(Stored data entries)

+--

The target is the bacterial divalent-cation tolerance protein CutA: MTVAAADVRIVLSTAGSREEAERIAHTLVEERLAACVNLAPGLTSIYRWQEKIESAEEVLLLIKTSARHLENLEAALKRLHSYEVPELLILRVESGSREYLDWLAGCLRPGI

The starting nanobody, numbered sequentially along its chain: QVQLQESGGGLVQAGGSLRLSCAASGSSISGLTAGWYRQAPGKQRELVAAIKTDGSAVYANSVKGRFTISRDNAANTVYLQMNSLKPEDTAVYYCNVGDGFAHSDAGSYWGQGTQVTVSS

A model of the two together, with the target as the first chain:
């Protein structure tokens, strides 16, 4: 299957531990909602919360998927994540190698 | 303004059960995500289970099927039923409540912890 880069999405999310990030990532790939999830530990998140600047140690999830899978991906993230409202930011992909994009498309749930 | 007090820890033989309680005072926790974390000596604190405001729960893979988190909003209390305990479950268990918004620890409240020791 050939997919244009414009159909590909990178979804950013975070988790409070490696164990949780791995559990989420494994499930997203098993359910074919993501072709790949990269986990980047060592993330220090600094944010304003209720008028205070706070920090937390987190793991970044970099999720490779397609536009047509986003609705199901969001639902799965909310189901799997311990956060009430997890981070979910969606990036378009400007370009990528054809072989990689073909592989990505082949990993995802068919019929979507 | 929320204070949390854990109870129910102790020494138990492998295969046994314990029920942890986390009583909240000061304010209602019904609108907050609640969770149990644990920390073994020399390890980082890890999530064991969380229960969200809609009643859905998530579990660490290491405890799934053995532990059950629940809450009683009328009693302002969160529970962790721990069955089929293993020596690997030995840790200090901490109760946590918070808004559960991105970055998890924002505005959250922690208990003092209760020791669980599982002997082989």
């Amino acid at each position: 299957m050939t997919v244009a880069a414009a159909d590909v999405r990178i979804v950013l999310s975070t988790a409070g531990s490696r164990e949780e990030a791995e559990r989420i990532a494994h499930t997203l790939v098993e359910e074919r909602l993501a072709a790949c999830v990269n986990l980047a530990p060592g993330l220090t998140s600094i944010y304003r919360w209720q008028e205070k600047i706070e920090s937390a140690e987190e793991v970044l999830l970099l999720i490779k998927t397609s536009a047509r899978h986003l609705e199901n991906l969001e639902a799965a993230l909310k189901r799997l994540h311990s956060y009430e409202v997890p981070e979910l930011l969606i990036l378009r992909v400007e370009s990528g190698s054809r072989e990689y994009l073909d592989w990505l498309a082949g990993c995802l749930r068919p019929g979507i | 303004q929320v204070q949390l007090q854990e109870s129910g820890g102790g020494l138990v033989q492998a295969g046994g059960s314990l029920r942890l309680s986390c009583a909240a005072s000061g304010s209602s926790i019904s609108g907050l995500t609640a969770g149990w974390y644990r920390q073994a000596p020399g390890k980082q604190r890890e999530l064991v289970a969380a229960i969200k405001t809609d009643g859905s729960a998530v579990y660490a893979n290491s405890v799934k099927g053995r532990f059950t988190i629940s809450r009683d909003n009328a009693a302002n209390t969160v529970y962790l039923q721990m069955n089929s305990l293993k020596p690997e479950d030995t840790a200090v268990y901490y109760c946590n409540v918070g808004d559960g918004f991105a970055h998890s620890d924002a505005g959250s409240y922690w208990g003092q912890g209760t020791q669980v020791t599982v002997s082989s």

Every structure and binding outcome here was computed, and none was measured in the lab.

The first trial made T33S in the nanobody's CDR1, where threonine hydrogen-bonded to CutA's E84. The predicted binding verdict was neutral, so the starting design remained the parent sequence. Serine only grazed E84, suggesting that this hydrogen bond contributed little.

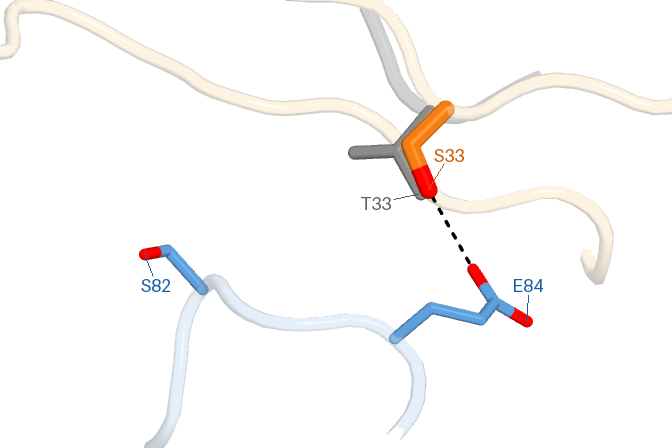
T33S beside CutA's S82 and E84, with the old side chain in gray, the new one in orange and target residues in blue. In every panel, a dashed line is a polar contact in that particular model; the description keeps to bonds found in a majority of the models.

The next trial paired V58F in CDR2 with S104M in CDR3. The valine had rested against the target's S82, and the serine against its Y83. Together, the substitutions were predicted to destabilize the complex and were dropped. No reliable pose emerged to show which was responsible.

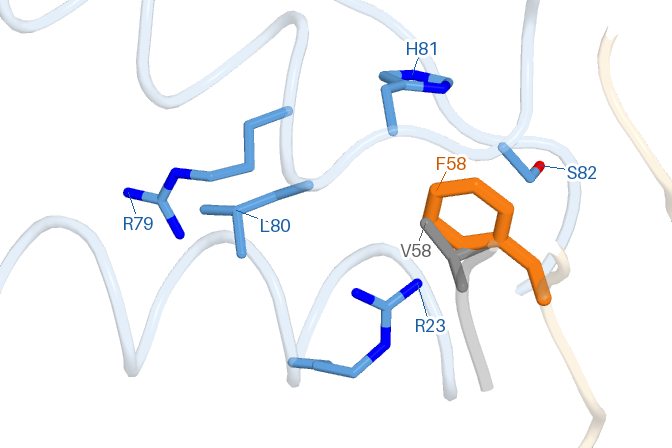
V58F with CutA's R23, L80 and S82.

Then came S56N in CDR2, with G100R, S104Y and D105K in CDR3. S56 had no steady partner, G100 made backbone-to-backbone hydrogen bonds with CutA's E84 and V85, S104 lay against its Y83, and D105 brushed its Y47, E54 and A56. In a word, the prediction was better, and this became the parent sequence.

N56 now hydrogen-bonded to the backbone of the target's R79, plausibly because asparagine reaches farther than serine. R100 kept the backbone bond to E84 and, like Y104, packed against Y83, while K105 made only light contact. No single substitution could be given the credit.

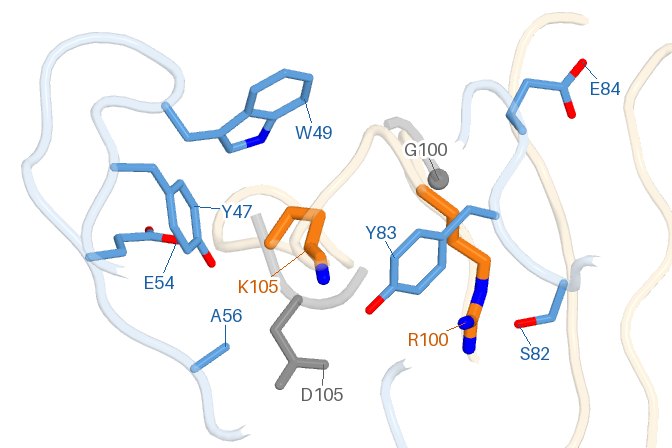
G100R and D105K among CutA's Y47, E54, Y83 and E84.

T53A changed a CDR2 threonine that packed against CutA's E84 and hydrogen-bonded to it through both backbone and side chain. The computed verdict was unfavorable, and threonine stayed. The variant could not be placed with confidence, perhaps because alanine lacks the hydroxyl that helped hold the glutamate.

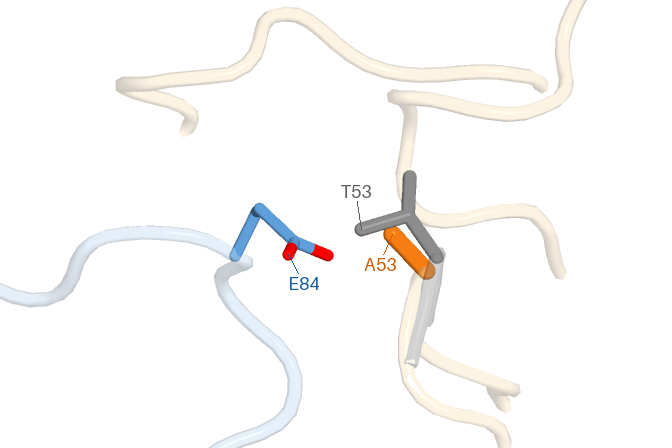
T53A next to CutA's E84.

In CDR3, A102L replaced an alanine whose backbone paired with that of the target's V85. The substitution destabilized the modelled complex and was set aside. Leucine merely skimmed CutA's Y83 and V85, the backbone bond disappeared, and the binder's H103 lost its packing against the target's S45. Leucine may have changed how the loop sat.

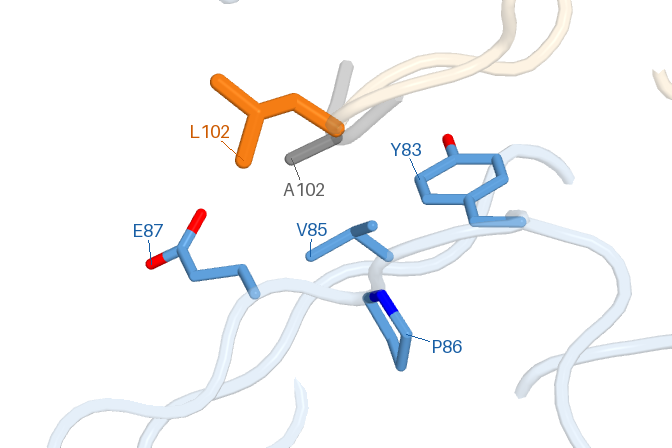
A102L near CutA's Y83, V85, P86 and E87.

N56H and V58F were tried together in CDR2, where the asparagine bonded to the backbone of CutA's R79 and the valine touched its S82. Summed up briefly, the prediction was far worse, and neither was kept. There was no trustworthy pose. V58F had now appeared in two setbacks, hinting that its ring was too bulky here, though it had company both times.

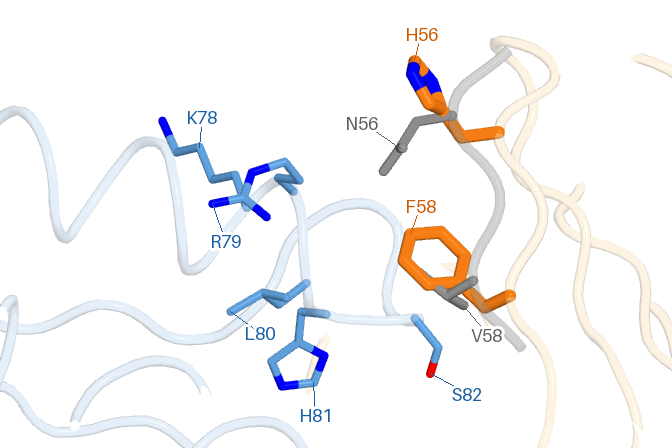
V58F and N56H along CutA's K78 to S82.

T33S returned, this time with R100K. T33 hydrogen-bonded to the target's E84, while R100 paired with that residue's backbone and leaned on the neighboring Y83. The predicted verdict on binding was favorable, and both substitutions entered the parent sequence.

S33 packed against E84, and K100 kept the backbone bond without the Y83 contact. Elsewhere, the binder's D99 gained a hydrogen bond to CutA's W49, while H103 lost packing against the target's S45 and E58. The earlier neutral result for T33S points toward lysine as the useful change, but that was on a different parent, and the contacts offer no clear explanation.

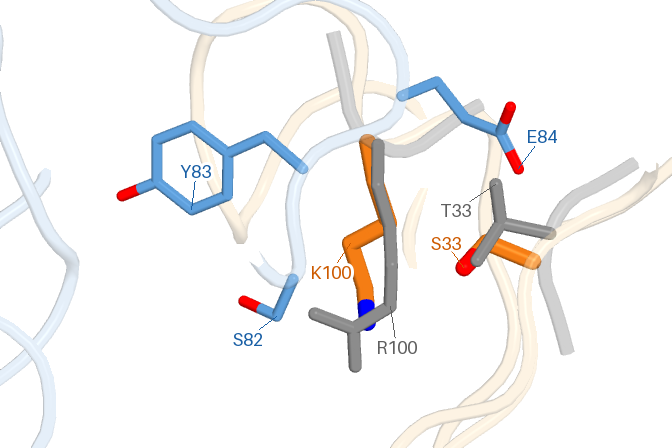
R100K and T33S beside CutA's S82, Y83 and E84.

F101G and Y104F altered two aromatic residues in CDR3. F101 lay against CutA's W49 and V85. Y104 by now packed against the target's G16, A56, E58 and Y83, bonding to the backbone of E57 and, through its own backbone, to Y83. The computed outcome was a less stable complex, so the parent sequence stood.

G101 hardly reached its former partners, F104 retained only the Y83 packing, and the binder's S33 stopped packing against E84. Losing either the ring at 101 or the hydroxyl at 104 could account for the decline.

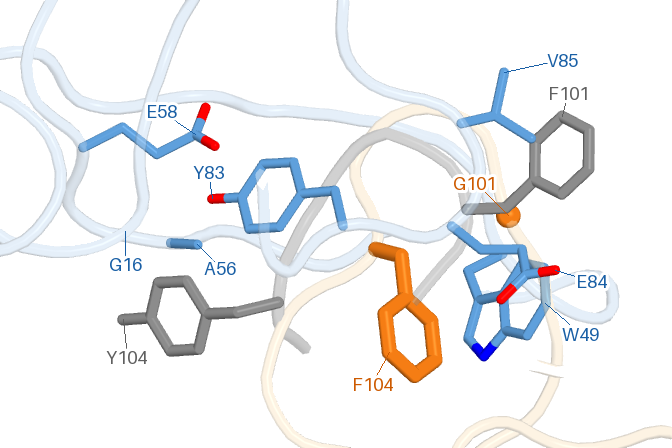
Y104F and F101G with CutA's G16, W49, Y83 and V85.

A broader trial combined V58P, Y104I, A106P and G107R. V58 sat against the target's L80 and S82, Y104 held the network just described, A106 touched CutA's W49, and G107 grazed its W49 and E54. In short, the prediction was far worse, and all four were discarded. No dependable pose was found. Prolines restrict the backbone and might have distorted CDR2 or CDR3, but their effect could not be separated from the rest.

+--

• Problem statement: Lines from the entries that contain the word "along" are what the answer must hold.

• Solution for this exercise:
The starting nanobody, numbered sequentially along its chain: QVQLQESGGGLVQAGGSLRLSCAASGSSISGLTAGWYRQAPGKQRELVAAIKTDGSAVYANSVKGRFTISRDNAANTVYLQMNSLKPEDTAVYYCNVGDGFAHSDAGSYWGQGTQVTVSS
V58F and N56H along CutA's K78 to S82.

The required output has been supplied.